黑斯廷斯因為領主沒有派人管理的關係,鎮長其實就是鎮民們推舉出來的領頭人,普利勞斯先生年輕時是一位走南闖北的成功商人,年紀大了之後,決定在曾來過數次的風景秀麗的黑斯廷斯度過餘生。因為待人和善,頗有資產,而被其他人選做了鎮長。

當然,在幾年前海盜來過之後,他現在也跟其他人一樣成為了赤貧階級。

不過他依舊堅持着以往的生活方式,戴着一面單片眼鏡,身上的燕尾服打折補丁,修剪得當的八字鬍一抖一抖,勉強抖擻精神繼續擔任著鎮長一職跟海盜交涉。

「但還請您別再傷害鎮子上的居民。
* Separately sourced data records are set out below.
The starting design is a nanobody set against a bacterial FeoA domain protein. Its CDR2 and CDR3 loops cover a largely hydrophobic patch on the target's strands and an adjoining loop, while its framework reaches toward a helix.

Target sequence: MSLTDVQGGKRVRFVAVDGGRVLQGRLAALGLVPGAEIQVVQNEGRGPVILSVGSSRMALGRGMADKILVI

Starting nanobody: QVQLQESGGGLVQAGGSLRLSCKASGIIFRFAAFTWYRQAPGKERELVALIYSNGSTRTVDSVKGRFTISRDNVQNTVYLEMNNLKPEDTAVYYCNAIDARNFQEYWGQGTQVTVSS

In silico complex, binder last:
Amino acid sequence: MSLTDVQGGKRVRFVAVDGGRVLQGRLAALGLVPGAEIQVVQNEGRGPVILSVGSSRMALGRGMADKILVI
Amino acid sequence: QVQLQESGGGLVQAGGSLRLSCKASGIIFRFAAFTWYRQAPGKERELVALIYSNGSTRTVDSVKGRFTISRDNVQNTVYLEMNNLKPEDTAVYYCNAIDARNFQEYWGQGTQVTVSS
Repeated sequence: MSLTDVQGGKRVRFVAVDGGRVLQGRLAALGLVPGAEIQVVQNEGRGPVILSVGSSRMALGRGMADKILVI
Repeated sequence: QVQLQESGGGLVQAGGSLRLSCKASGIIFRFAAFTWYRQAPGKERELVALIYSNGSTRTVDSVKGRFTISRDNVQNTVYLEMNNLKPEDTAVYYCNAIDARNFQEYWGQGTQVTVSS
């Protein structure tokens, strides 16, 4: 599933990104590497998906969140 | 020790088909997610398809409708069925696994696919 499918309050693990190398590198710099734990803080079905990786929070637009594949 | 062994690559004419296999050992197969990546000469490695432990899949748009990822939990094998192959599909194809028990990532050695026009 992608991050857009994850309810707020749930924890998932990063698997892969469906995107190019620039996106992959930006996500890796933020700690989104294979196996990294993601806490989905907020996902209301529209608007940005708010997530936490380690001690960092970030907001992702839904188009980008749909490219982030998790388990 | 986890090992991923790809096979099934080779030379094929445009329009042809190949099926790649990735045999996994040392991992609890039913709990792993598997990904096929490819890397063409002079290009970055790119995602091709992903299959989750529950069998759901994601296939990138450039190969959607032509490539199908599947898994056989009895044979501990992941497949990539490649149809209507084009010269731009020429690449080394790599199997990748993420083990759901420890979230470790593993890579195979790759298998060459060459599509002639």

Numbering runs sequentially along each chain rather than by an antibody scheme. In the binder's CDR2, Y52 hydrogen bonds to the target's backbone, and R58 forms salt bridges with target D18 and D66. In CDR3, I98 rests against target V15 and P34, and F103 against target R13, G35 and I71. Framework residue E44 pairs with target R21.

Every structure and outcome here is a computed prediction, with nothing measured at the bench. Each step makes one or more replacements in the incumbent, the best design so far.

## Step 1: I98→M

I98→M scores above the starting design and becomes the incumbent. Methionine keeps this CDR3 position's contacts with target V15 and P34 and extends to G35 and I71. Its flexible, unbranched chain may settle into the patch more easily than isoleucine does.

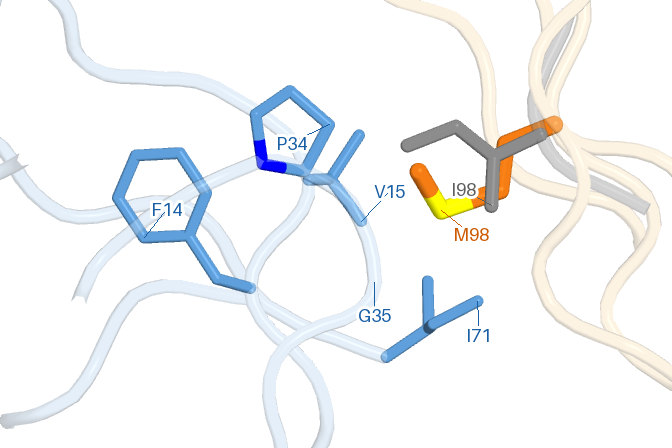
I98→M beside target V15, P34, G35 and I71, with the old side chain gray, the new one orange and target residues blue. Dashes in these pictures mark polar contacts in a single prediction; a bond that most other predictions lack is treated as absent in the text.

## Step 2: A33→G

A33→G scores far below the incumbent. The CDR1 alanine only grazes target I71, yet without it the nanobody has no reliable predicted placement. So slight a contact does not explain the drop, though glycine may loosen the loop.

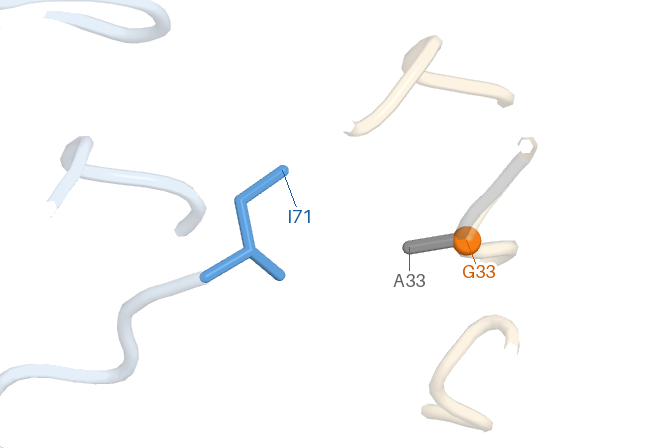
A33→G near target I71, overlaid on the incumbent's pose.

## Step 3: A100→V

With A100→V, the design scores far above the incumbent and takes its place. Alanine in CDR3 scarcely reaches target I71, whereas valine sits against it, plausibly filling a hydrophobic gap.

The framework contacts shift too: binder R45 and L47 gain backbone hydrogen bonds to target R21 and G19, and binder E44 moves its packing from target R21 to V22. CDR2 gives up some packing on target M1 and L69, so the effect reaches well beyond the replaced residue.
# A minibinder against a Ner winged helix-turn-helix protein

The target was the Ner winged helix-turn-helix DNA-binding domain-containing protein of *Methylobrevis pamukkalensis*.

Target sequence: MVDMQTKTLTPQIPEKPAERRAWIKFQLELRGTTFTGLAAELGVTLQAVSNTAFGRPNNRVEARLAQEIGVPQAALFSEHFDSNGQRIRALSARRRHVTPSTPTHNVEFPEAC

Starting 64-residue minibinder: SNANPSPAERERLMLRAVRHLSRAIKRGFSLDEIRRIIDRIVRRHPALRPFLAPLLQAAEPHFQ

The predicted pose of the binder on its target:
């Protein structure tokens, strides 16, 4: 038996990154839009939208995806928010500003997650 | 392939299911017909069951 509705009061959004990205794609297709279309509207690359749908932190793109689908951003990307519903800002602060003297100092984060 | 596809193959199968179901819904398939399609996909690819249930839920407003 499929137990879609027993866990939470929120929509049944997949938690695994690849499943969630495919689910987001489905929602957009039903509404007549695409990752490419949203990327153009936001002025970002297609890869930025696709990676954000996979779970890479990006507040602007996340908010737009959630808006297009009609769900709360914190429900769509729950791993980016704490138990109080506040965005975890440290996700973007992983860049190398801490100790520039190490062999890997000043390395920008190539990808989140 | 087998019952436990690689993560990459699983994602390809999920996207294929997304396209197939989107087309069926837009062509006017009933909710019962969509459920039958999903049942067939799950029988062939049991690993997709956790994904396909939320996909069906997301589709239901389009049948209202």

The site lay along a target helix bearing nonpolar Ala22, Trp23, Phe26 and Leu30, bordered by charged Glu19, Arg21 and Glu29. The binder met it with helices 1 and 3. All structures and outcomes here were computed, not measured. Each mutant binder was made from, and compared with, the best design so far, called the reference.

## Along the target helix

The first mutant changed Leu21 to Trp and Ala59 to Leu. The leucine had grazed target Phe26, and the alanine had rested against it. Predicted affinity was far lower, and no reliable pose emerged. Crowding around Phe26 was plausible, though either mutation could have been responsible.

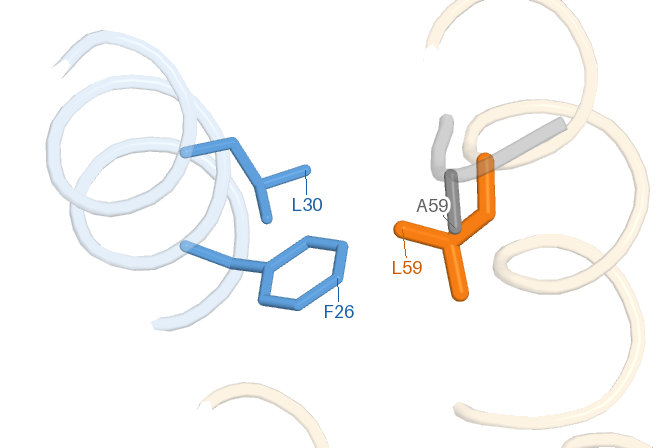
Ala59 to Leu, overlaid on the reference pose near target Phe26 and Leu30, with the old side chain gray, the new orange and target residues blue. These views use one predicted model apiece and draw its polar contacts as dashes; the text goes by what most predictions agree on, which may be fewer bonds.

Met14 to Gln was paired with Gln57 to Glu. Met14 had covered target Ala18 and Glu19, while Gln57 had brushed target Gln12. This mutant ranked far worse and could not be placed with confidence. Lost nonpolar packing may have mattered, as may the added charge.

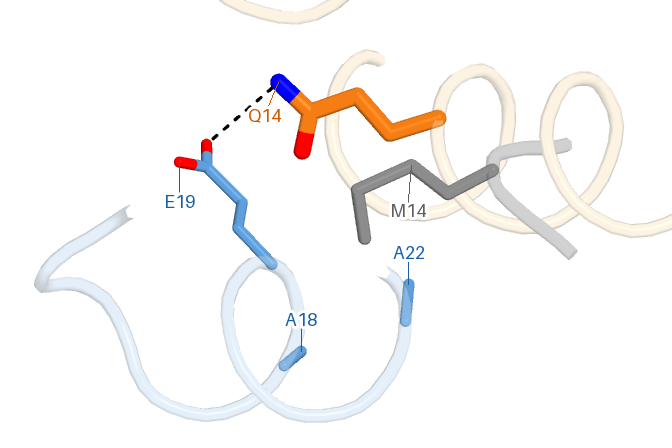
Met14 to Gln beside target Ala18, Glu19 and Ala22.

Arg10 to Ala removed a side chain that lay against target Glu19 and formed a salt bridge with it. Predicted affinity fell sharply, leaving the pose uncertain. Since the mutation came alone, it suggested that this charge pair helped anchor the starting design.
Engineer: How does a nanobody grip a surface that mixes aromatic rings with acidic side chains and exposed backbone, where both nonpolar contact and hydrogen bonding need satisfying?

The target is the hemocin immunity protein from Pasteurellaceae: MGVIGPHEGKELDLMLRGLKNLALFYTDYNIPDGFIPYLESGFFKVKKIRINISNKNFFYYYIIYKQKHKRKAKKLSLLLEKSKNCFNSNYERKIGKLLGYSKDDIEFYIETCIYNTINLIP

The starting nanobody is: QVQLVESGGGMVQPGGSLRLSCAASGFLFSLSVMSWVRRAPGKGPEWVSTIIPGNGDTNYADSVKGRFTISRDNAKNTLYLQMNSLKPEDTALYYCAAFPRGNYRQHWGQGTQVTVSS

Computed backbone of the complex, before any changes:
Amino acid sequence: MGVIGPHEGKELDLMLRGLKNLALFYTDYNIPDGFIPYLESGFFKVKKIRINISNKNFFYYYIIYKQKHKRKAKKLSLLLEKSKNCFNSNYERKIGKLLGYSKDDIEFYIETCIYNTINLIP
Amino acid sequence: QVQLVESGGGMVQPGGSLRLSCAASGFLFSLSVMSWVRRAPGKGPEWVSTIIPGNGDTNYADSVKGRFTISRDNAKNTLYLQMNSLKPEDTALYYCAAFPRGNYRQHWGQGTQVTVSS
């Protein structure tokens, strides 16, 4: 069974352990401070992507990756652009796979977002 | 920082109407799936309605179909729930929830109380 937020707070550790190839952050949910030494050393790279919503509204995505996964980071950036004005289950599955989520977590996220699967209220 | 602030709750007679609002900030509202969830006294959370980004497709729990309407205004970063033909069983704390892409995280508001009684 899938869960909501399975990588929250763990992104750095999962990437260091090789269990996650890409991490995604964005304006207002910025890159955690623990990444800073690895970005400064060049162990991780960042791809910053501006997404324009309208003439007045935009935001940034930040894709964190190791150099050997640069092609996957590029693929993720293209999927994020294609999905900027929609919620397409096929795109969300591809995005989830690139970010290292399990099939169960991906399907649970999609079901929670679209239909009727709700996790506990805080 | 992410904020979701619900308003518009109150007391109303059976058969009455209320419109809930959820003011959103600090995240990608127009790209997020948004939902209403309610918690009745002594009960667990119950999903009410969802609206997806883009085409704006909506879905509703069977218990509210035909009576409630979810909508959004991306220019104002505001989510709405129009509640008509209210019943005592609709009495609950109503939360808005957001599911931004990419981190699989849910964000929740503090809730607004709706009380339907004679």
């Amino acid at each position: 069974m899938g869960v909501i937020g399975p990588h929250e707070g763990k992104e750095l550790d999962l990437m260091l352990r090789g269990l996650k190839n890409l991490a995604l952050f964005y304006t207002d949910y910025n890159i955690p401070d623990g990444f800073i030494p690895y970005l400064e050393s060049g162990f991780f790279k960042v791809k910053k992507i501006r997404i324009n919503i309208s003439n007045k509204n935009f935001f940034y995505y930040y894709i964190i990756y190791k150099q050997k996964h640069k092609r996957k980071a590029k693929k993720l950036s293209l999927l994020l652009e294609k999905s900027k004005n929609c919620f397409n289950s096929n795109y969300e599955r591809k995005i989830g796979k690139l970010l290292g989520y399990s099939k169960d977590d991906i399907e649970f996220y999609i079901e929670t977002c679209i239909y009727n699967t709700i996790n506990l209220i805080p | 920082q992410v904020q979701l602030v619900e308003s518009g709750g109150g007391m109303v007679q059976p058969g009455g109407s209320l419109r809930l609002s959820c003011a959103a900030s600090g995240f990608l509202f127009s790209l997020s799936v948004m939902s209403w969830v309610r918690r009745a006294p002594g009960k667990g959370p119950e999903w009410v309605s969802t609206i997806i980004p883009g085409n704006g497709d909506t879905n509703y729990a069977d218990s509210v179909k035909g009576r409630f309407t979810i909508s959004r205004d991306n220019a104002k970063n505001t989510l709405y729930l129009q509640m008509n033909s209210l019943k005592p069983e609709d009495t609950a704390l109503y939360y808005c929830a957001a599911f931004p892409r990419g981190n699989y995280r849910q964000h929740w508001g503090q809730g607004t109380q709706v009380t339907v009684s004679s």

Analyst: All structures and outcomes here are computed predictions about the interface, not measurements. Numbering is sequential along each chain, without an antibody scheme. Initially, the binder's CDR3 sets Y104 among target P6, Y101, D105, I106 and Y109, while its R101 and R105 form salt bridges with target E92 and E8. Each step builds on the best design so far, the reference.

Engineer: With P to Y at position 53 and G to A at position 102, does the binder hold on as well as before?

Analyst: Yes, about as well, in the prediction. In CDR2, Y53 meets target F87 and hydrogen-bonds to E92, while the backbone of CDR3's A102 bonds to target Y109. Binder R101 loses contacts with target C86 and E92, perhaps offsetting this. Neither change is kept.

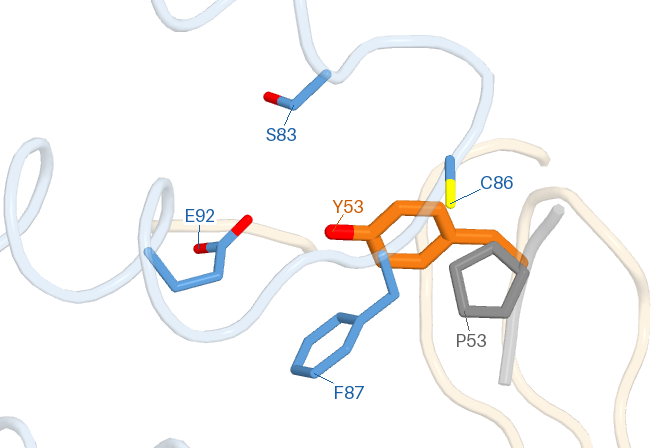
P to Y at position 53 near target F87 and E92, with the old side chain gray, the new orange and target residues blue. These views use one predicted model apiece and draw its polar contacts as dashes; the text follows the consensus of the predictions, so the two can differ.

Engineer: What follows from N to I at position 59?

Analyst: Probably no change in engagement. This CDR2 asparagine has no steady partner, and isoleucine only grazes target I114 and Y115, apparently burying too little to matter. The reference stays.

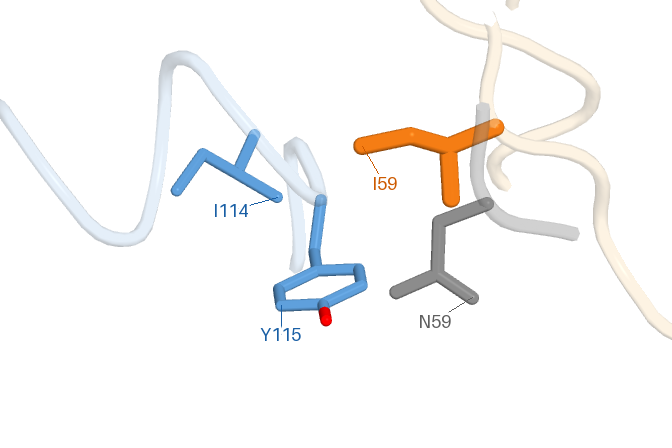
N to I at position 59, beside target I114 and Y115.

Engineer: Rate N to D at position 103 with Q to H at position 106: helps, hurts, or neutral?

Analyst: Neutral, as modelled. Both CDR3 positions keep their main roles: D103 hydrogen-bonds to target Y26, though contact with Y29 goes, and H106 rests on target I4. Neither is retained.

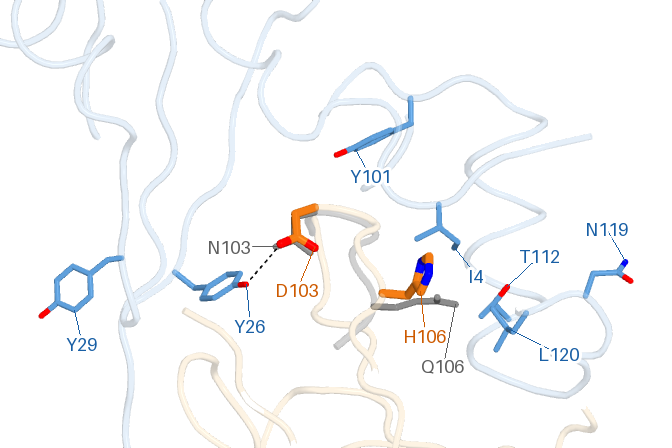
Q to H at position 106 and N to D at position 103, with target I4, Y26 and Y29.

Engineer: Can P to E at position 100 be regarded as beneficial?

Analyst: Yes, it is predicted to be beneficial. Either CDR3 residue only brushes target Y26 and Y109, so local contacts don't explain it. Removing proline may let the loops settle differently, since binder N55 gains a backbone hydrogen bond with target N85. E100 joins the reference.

」普利勞斯先生說,「人少了,我們能提供的財富也會越來越少,希望您能理解。」

「如果你們聽話,我自然也懶得動刀子。」魚鴞隨意地說道。

普利勞斯鎮長嘆了口氣。

他並不信任海盜,但他無可奈何。

他叫來幾個鎮上的男人帶着海盜們開始搜刮鎮上的財物——其實這裏居民的財物早在海盜們三番五次的到來中被搜颳得一乾二淨了,但海盜們是不會在意這種事情的。對於他們來說,迷霧海邊的村鎮就是餵養牛羊的牧場,只要擠一擠,總會再撈到點油水的。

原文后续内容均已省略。